Im one of three brothers and we were – who am I kidding, we are – naturally competitive, but growing up it wasn’t all competition. There was also cooperative effort. The boys would team up and wrestle our father. We formed a construction crew to build a clubhouse in the backyard (no girls allowed). We egged each other on to daring physical feats, learned from each other, and generally made each other better.

When it comes to competition vs. cooperation, there’s a balance. There’s great value in experiencing competition at a young age when the stakes are low for losing. I had to learn how to deal with frustration at losing those basketball games and it was best that I did so sooner rather than later. Throwing a tantrum as a child is part of growing up, and we need to go through that phase so we get a handle on it and aren’t still throwing tantrums as adults. It’s important to learn those hard lessons early, because as an adult no employer is going to cut you a break and no friends will find it endearing if we can’t handle setbacks with grace.
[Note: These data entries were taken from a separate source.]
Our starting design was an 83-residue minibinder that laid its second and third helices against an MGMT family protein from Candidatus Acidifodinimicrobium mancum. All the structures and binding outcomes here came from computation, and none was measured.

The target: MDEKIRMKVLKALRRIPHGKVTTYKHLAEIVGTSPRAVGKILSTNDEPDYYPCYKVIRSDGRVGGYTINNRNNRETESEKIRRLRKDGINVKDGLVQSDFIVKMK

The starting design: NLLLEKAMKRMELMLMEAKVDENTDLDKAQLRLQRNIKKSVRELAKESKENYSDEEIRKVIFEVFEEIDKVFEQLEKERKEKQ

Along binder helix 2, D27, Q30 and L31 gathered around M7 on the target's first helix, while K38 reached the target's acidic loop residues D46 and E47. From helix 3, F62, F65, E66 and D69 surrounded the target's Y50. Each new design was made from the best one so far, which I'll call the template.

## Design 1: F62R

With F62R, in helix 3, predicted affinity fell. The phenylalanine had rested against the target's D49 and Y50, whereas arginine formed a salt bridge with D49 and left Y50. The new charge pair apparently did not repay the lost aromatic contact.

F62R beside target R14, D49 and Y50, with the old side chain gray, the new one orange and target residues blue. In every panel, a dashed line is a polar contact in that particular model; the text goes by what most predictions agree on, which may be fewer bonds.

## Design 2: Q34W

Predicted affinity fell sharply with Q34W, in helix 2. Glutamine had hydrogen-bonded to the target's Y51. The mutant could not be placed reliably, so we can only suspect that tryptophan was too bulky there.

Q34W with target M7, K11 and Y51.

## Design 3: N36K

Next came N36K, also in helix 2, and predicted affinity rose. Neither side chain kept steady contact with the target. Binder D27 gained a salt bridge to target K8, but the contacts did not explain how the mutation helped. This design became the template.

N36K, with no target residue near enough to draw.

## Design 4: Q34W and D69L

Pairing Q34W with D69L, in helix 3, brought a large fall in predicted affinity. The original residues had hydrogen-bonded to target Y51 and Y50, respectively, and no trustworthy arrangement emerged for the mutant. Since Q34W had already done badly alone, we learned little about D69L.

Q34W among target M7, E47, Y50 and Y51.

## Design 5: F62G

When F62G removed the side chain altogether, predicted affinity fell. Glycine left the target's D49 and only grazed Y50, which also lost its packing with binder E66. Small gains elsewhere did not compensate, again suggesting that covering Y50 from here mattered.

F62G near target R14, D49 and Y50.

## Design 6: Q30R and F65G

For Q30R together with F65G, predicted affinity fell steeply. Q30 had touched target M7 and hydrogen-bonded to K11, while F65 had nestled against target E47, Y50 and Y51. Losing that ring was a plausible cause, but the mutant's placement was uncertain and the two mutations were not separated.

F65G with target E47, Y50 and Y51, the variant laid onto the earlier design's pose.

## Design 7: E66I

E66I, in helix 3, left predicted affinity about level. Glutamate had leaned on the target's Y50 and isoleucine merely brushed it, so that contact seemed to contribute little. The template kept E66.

Because I’m a highly competitive person, it took me a while to understand that there’s also value in cooperative endeavor. When I was younger, I wanted to destroy the competition. I wanted first prize in the art show, the highest GPA, to get into the best college. I wanted the best possible future, the best career, to be widely admired. If other people had to lose so that I could succeed, I thought that was simply the price of playing the game. It couldn’t be helped. If someone is going to win, then someone else has to lose. I was going to try my hardest to be the winner.
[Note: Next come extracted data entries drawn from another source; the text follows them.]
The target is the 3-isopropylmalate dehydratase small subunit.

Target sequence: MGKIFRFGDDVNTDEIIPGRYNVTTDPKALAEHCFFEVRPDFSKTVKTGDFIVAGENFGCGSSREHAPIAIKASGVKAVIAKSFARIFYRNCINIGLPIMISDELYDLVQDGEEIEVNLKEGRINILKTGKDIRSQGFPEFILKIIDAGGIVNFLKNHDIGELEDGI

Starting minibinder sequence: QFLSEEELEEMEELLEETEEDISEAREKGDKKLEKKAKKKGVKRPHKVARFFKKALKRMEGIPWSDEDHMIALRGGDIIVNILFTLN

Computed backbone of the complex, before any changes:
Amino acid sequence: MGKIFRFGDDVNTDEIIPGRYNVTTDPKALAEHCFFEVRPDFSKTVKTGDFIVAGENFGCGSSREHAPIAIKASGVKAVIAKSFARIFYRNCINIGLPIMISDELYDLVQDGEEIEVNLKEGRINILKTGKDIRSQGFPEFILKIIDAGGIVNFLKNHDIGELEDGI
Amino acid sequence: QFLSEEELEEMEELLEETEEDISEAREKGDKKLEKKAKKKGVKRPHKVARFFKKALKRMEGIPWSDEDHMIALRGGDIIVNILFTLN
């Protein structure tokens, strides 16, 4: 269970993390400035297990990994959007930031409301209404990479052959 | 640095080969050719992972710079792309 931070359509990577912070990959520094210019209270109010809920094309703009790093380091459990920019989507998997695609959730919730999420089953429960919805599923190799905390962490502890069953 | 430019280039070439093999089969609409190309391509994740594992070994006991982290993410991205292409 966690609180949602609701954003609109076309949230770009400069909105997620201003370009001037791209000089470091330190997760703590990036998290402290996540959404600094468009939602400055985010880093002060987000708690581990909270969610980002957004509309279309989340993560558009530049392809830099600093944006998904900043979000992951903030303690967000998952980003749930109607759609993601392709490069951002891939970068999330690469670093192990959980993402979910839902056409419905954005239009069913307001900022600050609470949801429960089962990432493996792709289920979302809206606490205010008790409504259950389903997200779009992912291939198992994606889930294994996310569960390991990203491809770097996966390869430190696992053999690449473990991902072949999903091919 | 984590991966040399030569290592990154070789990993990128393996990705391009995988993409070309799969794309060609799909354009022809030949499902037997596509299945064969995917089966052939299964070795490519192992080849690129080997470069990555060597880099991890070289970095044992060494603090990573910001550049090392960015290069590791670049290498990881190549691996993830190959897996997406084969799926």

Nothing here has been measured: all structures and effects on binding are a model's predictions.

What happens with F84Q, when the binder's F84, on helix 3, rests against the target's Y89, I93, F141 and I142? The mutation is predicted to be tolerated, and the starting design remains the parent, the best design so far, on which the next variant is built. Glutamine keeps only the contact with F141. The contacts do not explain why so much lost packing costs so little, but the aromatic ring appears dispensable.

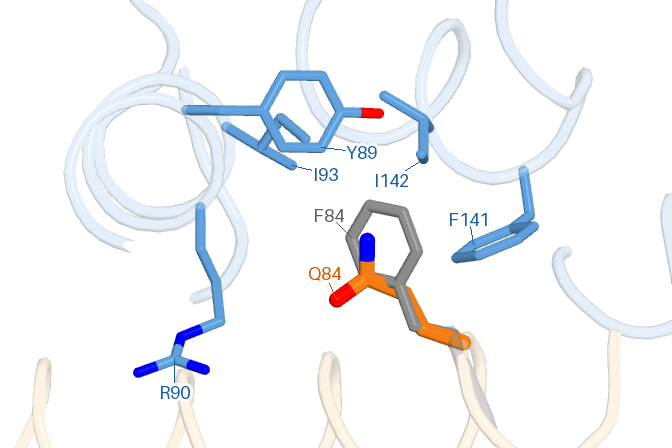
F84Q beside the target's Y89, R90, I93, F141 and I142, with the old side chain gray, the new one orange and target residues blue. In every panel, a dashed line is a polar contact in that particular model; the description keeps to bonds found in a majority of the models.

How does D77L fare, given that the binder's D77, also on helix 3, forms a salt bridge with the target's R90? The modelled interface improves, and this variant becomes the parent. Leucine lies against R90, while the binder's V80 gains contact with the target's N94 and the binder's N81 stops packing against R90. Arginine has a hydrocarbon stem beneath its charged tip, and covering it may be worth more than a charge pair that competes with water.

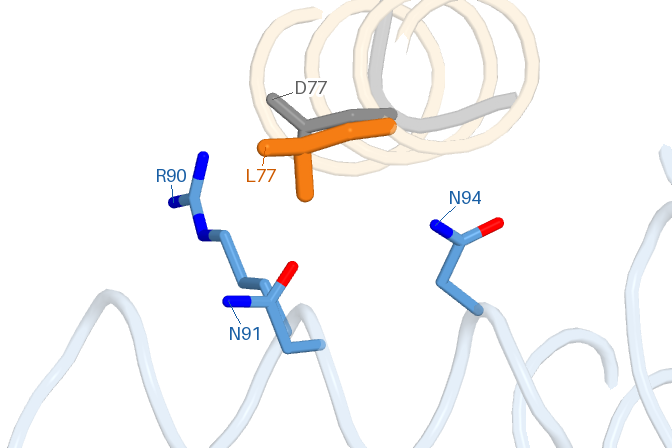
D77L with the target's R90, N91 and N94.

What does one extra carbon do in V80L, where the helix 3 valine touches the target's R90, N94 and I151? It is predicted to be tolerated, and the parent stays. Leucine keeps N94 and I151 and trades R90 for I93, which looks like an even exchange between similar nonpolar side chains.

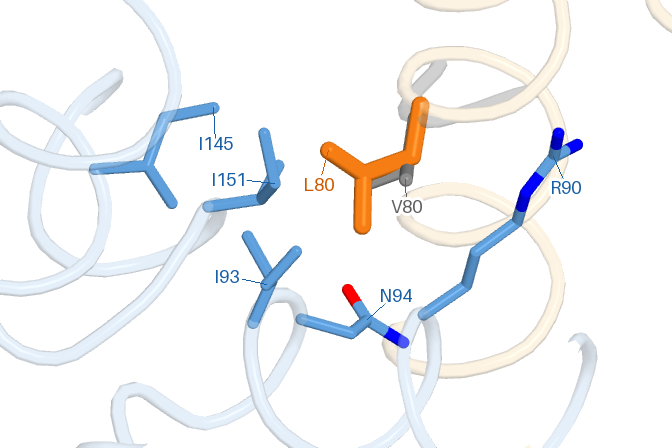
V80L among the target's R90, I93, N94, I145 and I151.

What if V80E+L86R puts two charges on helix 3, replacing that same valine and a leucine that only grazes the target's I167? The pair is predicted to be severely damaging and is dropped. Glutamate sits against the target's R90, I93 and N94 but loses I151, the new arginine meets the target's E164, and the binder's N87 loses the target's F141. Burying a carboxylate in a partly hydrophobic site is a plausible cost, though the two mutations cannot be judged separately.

I don’t see it that way anymore. My whole view on the idea of competition and cooperation has shifted, especially now that I’m a father with six children and I want them all to do well. I’ve come to see how our whole family, by cooperating and supporting each other, can win together. I also want my parish to win, and my friends, and my neighborhood. It’s not a competition to destroy everyone else so that I, or my own, can win. Rather, it’s a competition we engage in together, cooperatively, at many different levels in a win-win scenario.

There’s a field of study called biomimicry which deals with the collective behavior of plants. One of the scientific pioneers of biomimicry is Janine Benyus, who points out that nature is not actually explained very well by a Darwinist survival-of-the-fittest theory. Plants aren’t trying to out-compete and destroy each other. What they actually do is cooperate in order to sustain each other, building ecological systems in which the plants depend on each other and help each other thrive.

In fact, the more pressure there is on plants to survive in a difficult climate, the more they cooperate. Benyus writes, “The more stressful the environment, the more likely you are to see plants working together to ensure mutual survival.” One plant will shade other plants, which in turn attract pollinators or enrich the soil. Larger plants block the wind and smaller plants return the favor by cultivating the soil.

There’s a lesson in that for us. So often, when we’re under pressure, we return to those old competitive instincts because there’s a belief that causing someone else to lose means we get to win. It’s a stress reaction, but it’s the wrong one. The actual way to win is to engage in a completely different type of competitive endeavor, which is to fight for the common good.

Other human beings are not my competitors. They’re my family, my friends, my neighbors. They’re people I want to see succeed, and when they succeed that means I also succeed. These are the types of lessons I want to teach my children because I don’t want them to grow up thinking they have to out-compete other people in order to be happy, that they need to create losers so they can be winners. Instead, I want them to see that the goodness of this world is inexhaustibly rich, and the more we share it and struggle for it collectively, the more of it there will be.